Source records
>>

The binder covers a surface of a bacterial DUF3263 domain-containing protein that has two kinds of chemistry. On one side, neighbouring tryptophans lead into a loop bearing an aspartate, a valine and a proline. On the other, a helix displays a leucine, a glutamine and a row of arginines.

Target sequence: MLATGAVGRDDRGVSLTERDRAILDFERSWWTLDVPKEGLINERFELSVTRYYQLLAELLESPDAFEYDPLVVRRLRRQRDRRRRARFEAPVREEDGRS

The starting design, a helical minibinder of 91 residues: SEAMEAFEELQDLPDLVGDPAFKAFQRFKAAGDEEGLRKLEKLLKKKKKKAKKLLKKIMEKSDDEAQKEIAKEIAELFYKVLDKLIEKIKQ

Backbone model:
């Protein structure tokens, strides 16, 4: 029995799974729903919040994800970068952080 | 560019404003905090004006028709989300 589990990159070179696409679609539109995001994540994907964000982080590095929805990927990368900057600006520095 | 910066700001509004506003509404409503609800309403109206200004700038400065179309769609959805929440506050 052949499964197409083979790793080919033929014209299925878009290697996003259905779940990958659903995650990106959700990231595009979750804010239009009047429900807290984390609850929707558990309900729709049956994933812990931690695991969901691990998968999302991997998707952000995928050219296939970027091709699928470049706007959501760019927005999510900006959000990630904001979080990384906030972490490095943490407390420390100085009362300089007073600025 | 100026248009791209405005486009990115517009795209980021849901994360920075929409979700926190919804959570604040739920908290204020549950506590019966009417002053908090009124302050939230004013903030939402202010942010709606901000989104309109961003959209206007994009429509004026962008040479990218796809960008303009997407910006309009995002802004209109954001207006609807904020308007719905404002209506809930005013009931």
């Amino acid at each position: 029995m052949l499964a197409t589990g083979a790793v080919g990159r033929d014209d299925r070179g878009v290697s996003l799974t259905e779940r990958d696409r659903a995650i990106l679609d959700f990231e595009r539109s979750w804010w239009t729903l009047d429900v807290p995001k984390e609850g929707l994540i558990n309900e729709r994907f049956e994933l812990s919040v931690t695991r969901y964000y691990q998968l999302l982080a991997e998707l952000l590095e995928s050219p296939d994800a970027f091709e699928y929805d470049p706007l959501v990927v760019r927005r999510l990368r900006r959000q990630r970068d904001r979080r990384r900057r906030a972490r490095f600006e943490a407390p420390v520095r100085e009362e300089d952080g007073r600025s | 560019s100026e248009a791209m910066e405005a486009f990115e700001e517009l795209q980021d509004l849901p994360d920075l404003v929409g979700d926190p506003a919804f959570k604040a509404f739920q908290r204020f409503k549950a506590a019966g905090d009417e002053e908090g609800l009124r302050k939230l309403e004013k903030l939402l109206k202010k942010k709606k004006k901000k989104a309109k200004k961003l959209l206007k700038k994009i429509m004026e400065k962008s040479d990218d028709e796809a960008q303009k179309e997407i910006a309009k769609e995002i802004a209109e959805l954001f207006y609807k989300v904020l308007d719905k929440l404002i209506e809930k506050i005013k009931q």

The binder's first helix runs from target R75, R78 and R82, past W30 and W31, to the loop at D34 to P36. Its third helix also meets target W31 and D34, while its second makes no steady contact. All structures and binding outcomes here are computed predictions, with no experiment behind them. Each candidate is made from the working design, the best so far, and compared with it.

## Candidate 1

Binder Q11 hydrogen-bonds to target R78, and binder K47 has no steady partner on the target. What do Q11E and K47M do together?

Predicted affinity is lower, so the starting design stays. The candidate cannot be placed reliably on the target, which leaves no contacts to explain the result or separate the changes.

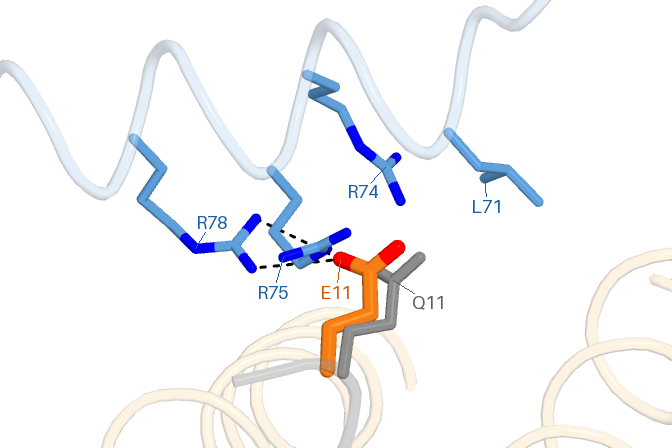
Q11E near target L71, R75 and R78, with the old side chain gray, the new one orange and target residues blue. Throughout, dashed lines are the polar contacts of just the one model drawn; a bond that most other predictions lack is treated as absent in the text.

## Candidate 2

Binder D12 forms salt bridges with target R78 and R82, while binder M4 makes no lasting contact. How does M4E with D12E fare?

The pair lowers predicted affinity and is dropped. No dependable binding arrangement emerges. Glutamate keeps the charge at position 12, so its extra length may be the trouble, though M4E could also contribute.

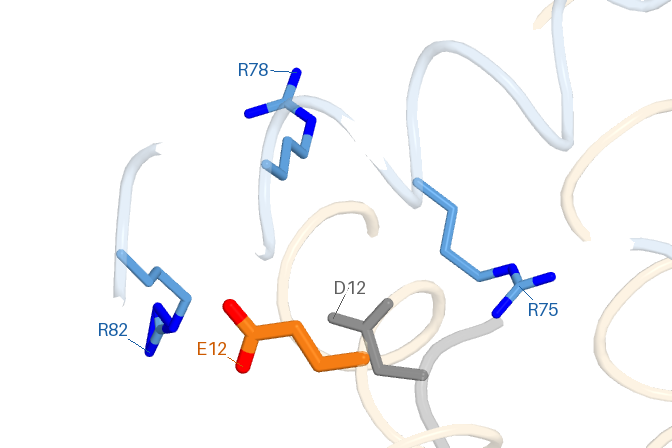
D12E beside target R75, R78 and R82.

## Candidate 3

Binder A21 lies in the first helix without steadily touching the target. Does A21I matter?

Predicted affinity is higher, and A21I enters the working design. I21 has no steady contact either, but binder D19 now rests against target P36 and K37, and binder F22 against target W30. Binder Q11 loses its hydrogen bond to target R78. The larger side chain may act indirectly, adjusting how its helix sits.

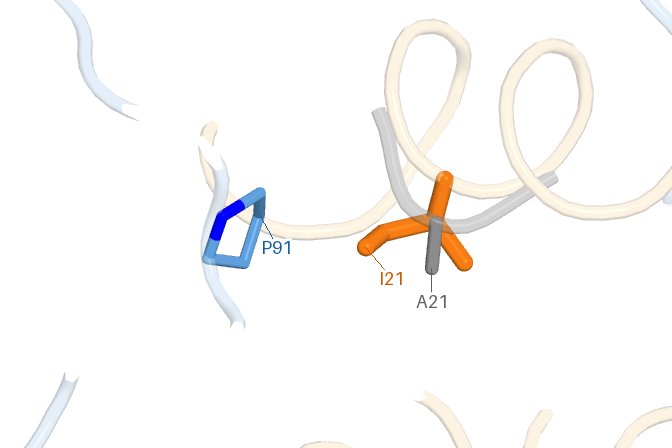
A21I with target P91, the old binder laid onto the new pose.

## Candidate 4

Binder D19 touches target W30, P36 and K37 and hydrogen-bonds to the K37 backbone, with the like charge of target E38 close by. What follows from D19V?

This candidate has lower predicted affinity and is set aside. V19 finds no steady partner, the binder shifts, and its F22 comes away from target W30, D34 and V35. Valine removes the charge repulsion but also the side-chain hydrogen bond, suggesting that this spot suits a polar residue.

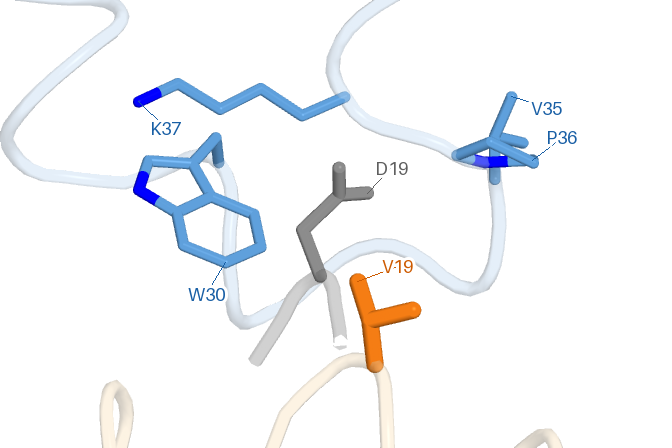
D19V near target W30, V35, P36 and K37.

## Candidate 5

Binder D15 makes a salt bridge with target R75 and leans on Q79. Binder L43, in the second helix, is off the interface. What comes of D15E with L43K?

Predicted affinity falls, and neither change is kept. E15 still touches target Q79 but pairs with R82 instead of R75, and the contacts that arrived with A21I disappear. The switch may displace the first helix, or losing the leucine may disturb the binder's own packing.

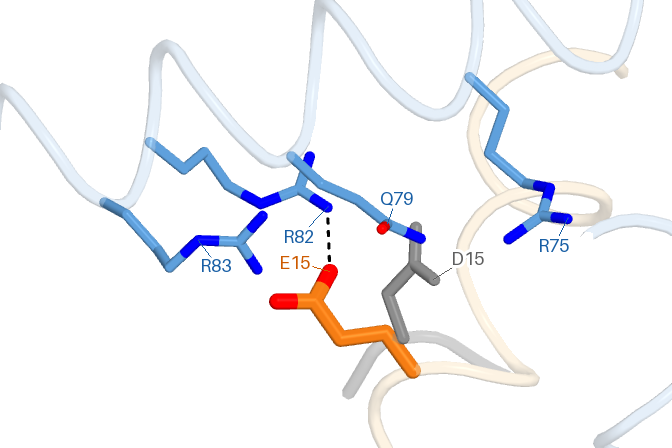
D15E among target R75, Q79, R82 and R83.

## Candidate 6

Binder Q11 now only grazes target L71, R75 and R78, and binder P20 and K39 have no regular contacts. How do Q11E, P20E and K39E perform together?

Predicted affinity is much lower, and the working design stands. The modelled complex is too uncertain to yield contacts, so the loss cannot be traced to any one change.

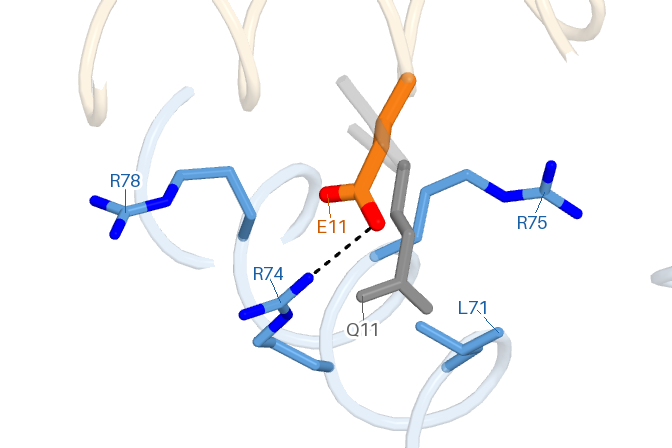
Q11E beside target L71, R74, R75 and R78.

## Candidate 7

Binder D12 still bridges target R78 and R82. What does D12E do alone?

<<

_Your assignment_.
In the entries above, find the line containing "## Candidate 1" and the line containing "## Candidate 4"; give again exactly those two lines and every line between them, minus the pictures.

_Response to the task_.
## Candidate 1

Binder Q11 hydrogen-bonds to target R78, and binder K47 has no steady partner on the target. What do Q11E and K47M do together?

Predicted affinity is lower, so the starting design stays. The candidate cannot be placed reliably on the target, which leaves no contacts to explain the result or separate the changes.

Q11E near target L71, R75 and R78, with the old side chain gray, the new one orange and target residues blue. Throughout, dashed lines are the polar contacts of just the one model drawn; a bond that most other predictions lack is treated as absent in the text.

## Candidate 2

Binder D12 forms salt bridges with target R78 and R82, while binder M4 makes no lasting contact. How does M4E with D12E fare?

The pair lowers predicted affinity and is dropped. No dependable binding arrangement emerges. Glutamate keeps the charge at position 12, so its extra length may be the trouble, though M4E could also contribute.

D12E beside target R75, R78 and R82.

## Candidate 3

Binder A21 lies in the first helix without steadily touching the target. Does A21I matter?

Predicted affinity is higher, and A21I enters the working design. I21 has no steady contact either, but binder D19 now rests against target P36 and K37, and binder F22 against target W30. Binder Q11 loses its hydrogen bond to target R78. The larger side chain may act indirectly, adjusting how its helix sits.

A21I with target P91, the old binder laid onto the new pose.

## Candidate 4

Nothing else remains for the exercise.